**WORK TO COMPLETE**
Copy the records below exactly, starting at the line that contains "Heavy-chain Arg100Leu among" and ending at the line that contains "Heavy-chain Ser52Asp/Arg100Leu with target"; leave out any pictures.

(Records from a dataset)
::::::::

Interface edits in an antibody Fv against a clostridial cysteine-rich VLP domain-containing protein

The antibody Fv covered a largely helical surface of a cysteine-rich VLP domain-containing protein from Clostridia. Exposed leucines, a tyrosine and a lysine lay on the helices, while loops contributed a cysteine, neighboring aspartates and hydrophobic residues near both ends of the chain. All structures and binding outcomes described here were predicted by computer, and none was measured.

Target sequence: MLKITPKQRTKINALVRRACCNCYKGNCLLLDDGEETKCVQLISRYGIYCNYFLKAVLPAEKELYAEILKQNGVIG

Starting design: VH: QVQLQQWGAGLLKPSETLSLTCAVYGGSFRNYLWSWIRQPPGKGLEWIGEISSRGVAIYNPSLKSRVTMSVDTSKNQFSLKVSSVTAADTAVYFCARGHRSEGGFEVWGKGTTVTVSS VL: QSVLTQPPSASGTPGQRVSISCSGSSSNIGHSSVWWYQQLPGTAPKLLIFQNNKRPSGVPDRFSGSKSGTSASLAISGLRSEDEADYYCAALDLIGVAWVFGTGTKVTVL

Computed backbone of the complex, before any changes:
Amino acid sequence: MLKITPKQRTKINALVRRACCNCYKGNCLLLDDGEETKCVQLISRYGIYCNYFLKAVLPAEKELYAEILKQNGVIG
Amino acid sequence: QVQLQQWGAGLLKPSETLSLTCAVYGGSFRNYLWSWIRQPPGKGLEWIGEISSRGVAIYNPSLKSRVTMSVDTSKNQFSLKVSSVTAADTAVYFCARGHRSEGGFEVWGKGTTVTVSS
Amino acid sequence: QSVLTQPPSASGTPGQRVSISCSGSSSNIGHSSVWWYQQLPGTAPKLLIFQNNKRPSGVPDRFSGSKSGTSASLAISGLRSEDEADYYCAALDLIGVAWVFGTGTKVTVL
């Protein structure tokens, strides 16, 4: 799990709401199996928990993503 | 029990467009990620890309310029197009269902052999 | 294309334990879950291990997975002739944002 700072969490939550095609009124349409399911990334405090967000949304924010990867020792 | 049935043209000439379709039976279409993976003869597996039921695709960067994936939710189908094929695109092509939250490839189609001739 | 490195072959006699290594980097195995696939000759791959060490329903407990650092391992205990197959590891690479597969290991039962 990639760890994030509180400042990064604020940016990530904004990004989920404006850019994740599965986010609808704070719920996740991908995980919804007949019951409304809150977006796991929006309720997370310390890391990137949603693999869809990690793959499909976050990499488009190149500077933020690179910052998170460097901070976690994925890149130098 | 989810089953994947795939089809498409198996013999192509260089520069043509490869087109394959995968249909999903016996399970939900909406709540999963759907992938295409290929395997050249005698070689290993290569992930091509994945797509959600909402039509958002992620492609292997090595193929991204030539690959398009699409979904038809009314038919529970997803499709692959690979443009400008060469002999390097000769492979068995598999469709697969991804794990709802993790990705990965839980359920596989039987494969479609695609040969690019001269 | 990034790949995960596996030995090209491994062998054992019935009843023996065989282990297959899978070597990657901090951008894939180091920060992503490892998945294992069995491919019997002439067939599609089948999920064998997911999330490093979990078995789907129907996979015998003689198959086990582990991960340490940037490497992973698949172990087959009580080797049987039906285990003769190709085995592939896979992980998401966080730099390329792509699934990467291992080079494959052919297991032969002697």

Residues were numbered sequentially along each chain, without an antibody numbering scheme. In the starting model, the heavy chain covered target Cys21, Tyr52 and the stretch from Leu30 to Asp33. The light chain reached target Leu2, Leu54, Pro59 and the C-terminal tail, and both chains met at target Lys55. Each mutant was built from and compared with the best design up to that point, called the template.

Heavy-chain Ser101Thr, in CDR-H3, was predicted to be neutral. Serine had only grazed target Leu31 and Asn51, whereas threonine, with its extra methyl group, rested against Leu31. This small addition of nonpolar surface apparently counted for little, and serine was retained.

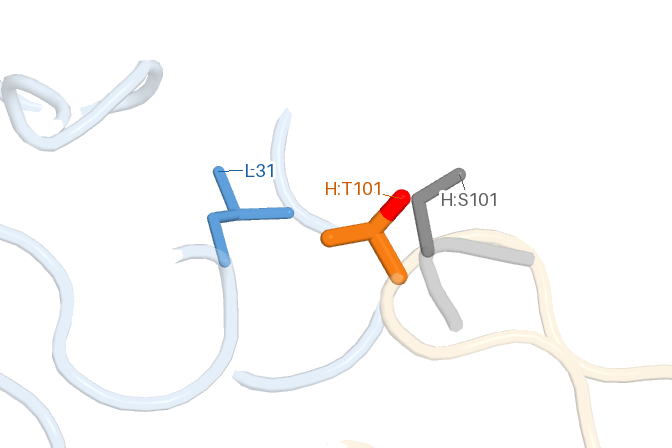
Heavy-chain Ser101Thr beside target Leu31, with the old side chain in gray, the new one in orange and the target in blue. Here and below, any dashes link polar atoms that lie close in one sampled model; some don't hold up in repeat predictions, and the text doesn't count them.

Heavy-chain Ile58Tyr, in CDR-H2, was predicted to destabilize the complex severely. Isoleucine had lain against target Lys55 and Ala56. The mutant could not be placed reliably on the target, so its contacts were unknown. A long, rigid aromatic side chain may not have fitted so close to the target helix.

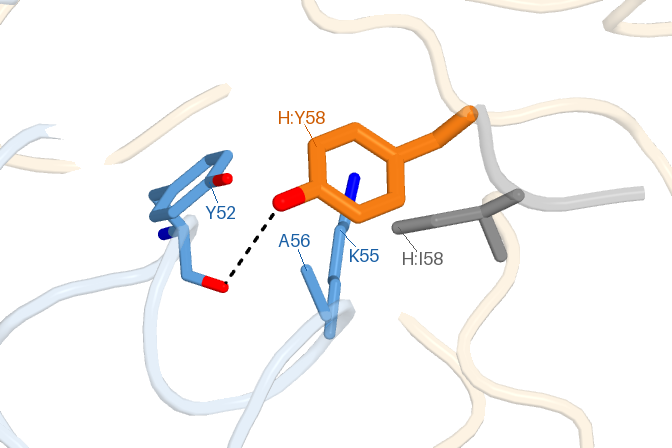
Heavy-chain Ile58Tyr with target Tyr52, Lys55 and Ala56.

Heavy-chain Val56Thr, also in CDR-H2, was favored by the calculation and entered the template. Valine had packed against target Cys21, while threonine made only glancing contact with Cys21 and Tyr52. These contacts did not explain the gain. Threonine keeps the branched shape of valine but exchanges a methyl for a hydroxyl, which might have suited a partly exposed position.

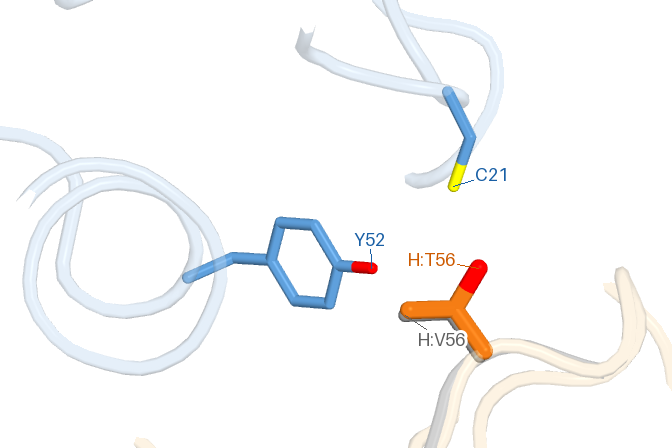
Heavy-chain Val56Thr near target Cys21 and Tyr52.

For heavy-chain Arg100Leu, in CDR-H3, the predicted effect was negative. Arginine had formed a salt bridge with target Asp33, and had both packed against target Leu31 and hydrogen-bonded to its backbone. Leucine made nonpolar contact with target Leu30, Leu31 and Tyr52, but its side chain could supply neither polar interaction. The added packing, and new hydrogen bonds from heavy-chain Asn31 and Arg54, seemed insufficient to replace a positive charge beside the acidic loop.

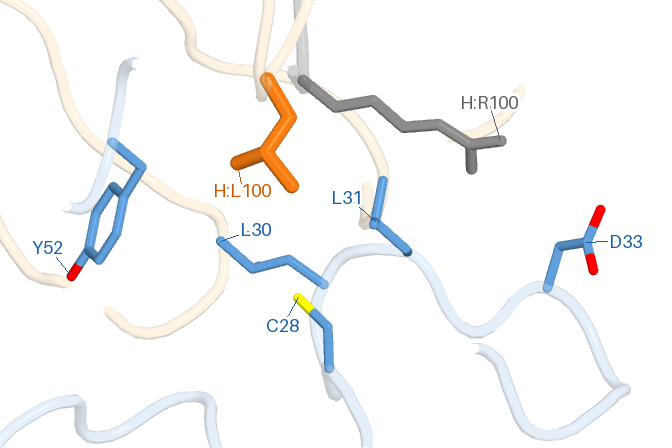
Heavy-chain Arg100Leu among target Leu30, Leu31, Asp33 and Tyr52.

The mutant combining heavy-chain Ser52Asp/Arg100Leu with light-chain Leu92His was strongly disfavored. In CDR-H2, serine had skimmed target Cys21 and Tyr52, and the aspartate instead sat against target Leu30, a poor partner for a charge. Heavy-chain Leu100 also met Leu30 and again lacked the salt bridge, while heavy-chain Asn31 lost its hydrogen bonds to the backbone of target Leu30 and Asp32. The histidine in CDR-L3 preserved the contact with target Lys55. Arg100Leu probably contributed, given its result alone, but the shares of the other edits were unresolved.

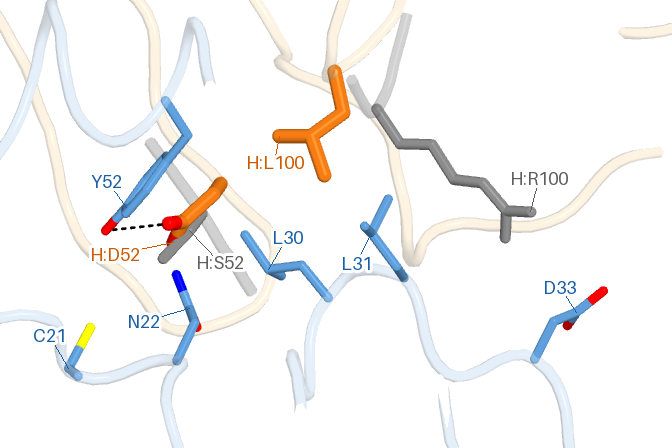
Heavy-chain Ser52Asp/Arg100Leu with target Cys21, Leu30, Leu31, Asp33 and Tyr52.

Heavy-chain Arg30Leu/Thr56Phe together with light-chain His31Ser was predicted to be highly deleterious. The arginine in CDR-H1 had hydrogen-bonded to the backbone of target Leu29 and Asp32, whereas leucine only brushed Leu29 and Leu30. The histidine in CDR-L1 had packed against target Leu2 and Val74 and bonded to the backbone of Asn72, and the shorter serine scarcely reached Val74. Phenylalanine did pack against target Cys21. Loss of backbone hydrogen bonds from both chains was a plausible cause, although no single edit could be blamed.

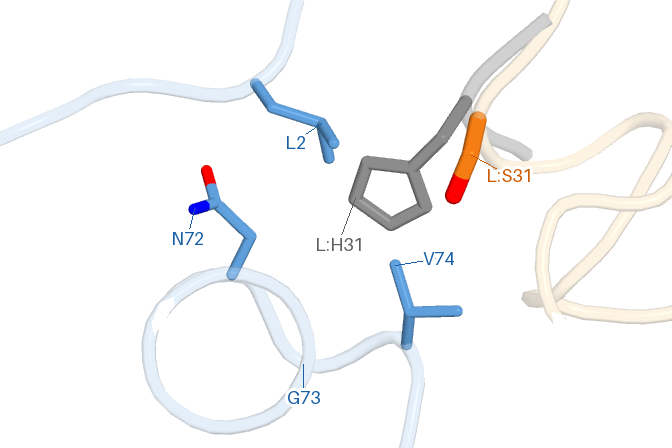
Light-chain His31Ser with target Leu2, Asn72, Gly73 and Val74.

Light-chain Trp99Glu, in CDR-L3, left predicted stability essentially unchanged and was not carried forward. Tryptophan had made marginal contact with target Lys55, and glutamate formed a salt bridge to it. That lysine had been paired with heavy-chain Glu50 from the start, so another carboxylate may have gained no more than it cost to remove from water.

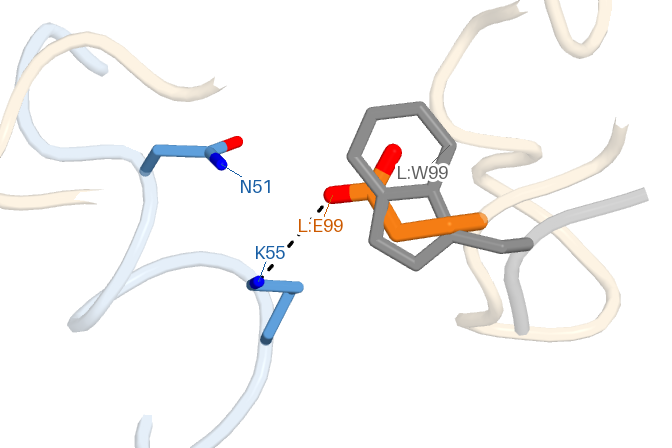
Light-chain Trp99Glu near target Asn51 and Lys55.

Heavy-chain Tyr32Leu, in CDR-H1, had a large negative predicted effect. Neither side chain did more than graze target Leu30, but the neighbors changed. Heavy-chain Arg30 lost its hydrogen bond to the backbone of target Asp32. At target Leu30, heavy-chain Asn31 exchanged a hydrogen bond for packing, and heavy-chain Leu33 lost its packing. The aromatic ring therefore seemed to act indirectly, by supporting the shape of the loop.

::::::::

**TASK RESULT**
Heavy-chain Arg100Leu among target Leu30, Leu31, Asp33 and Tyr52.

The mutant combining heavy-chain Ser52Asp/Arg100Leu with light-chain Leu92His was strongly disfavored. In CDR-H2, serine had skimmed target Cys21 and Tyr52, and the aspartate instead sat against target Leu30, a poor partner for a charge. Heavy-chain Leu100 also met Leu30 and again lacked the salt bridge, while heavy-chain Asn31 lost its hydrogen bonds to the backbone of target Leu30 and Asp32. The histidine in CDR-L3 preserved the contact with target Lys55. Arg100Leu probably contributed, given its result alone, but the shares of the other edits were unresolved.

Heavy-chain Ser52Asp/Arg100Leu with target Cys21, Leu30, Leu31, Asp33 and Tyr52.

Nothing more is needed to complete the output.